* EXERCISE REQUIREMENTS *
Below are some records. Return exactly their lines from the one containing "Q50E is shown" through the one containing "Q: Binder Q50", and drop the pictures.

[INPUT — start]

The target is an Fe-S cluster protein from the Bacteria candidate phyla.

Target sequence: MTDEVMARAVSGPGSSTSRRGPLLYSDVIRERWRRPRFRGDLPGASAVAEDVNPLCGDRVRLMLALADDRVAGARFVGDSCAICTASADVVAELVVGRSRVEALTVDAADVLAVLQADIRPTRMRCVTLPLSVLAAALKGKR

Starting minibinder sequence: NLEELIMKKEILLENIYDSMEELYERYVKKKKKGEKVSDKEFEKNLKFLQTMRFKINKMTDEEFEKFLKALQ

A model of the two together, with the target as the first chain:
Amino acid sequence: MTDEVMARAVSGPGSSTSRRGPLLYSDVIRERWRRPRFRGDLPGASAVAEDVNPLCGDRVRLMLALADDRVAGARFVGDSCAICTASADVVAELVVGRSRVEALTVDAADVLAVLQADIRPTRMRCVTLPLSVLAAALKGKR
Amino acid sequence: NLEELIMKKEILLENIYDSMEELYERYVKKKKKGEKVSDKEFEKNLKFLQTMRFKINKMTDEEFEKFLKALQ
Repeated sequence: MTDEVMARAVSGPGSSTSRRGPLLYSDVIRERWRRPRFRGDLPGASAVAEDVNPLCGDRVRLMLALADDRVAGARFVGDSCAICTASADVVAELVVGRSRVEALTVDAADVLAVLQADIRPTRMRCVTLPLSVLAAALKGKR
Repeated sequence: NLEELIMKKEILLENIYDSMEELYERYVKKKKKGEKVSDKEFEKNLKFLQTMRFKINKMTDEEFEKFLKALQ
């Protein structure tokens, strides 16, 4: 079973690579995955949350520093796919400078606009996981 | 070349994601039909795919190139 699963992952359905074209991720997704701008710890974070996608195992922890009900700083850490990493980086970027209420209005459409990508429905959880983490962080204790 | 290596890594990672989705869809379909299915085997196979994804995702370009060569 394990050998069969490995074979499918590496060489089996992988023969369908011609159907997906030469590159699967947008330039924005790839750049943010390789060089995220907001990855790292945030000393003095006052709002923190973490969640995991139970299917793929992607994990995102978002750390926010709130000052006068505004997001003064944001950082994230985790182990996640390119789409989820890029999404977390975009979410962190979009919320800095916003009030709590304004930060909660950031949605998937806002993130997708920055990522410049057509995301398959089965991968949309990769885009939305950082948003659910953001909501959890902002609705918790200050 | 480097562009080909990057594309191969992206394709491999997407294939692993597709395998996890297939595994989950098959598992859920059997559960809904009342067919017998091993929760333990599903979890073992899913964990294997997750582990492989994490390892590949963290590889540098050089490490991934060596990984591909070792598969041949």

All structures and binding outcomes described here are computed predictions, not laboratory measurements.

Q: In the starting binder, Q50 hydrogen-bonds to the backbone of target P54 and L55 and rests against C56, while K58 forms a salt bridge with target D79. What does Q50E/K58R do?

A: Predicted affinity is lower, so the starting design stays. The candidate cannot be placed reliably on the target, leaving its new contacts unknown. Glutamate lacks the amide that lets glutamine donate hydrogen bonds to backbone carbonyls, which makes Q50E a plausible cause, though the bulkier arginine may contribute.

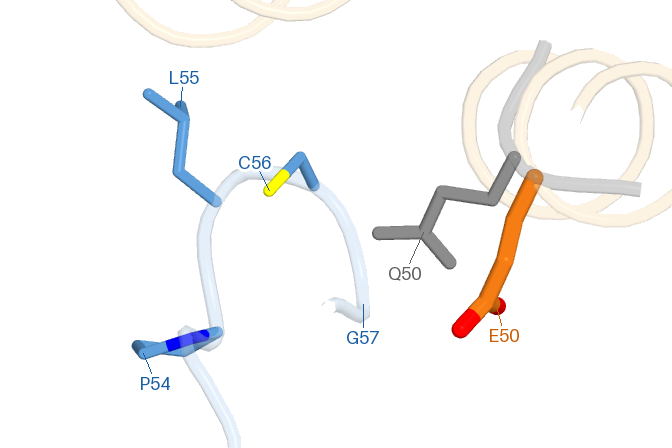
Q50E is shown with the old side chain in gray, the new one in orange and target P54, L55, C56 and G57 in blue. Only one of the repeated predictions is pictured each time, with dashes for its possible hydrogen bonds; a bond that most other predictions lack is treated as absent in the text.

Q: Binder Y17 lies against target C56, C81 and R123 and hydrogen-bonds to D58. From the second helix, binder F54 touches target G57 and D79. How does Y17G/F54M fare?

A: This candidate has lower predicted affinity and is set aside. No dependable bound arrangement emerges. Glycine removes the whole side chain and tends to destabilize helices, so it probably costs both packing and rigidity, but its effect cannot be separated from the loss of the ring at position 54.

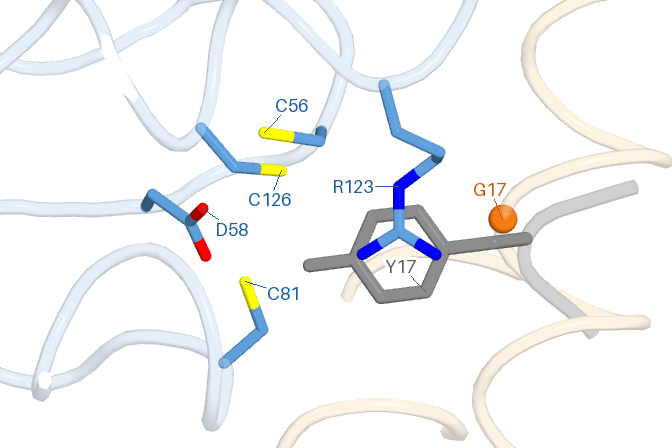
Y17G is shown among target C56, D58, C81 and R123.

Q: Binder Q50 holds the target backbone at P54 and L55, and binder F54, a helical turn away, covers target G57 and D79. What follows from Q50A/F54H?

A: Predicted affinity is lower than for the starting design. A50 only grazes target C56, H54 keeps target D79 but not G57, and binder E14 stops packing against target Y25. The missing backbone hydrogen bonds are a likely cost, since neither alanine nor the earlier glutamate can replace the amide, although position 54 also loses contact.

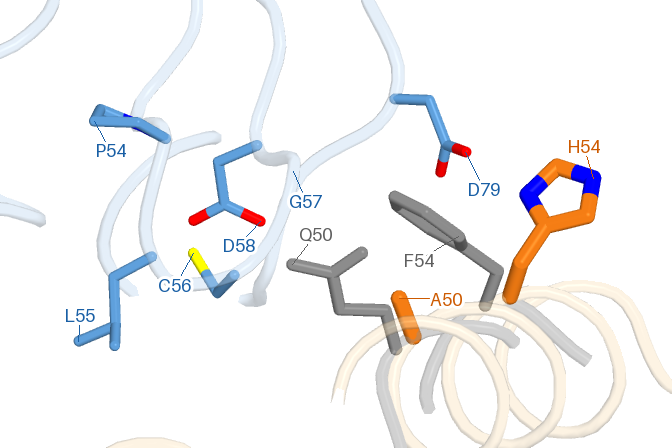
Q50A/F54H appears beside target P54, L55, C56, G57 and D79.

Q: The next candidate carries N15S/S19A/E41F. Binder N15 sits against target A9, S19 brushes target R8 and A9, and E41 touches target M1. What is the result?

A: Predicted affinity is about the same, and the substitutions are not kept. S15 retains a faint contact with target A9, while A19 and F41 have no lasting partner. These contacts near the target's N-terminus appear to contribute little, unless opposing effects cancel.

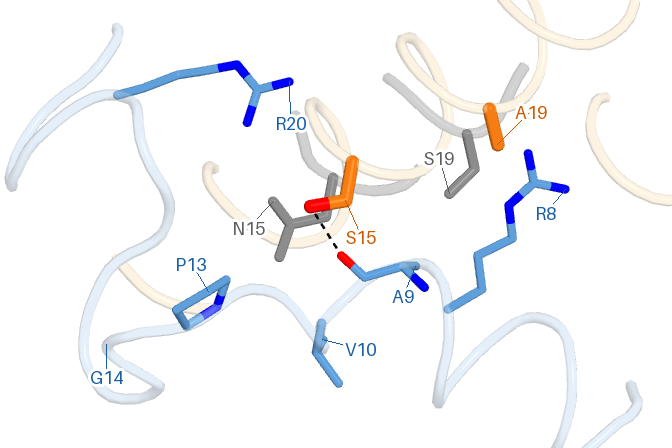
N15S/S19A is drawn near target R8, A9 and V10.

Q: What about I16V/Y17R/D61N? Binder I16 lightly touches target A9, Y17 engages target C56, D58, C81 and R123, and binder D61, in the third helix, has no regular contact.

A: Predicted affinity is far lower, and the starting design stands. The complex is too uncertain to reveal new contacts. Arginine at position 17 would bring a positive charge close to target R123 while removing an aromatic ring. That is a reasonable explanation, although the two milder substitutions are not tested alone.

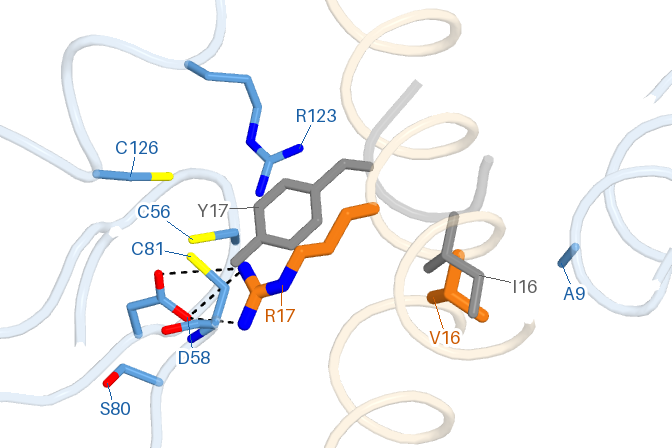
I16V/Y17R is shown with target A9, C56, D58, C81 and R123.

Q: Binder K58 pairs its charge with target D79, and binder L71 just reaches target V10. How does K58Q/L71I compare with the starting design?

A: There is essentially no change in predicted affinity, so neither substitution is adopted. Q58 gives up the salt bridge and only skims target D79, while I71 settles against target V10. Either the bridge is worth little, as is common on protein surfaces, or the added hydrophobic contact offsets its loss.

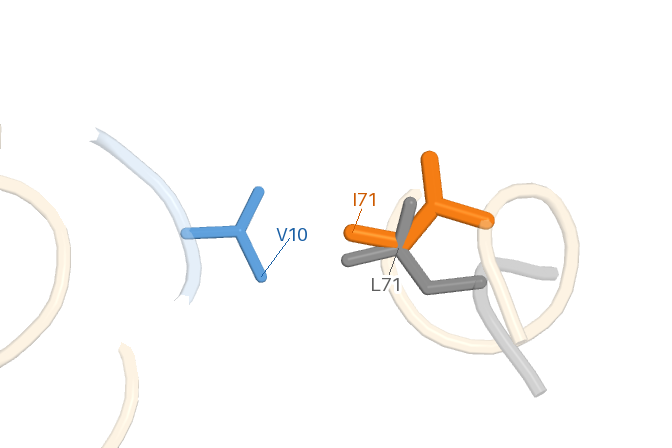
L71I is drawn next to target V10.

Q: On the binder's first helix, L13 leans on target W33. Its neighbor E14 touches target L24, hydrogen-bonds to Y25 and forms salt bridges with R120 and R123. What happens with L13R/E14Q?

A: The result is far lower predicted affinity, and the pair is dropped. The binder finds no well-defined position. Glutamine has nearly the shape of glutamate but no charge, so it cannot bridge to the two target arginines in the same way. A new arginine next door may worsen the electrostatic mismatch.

[INPUT — finish]

* SOLVED EXERCISE *
Q50E is shown with the old side chain in gray, the new one in orange and target P54, L55, C56 and G57 in blue. Only one of the repeated predictions is pictured each time, with dashes for its possible hydrogen bonds; a bond that most other predictions lack is treated as absent in the text.

Q: Binder Y17 lies against target C56, C81 and R123 and hydrogen-bonds to D58. From the second helix, binder F54 touches target G57 and D79. How does Y17G/F54M fare?

A: This candidate has lower predicted affinity and is set aside. No dependable bound arrangement emerges. Glycine removes the whole side chain and tends to destabilize helices, so it probably costs both packing and rigidity, but its effect cannot be separated from the loss of the ring at position 54.

Y17G is shown among target C56, D58, C81 and R123.

Q: Binder Q50 holds the target backbone at P54 and L55, and binder F54, a helical turn away, covers target G57 and D79. What follows from Q50A/F54H?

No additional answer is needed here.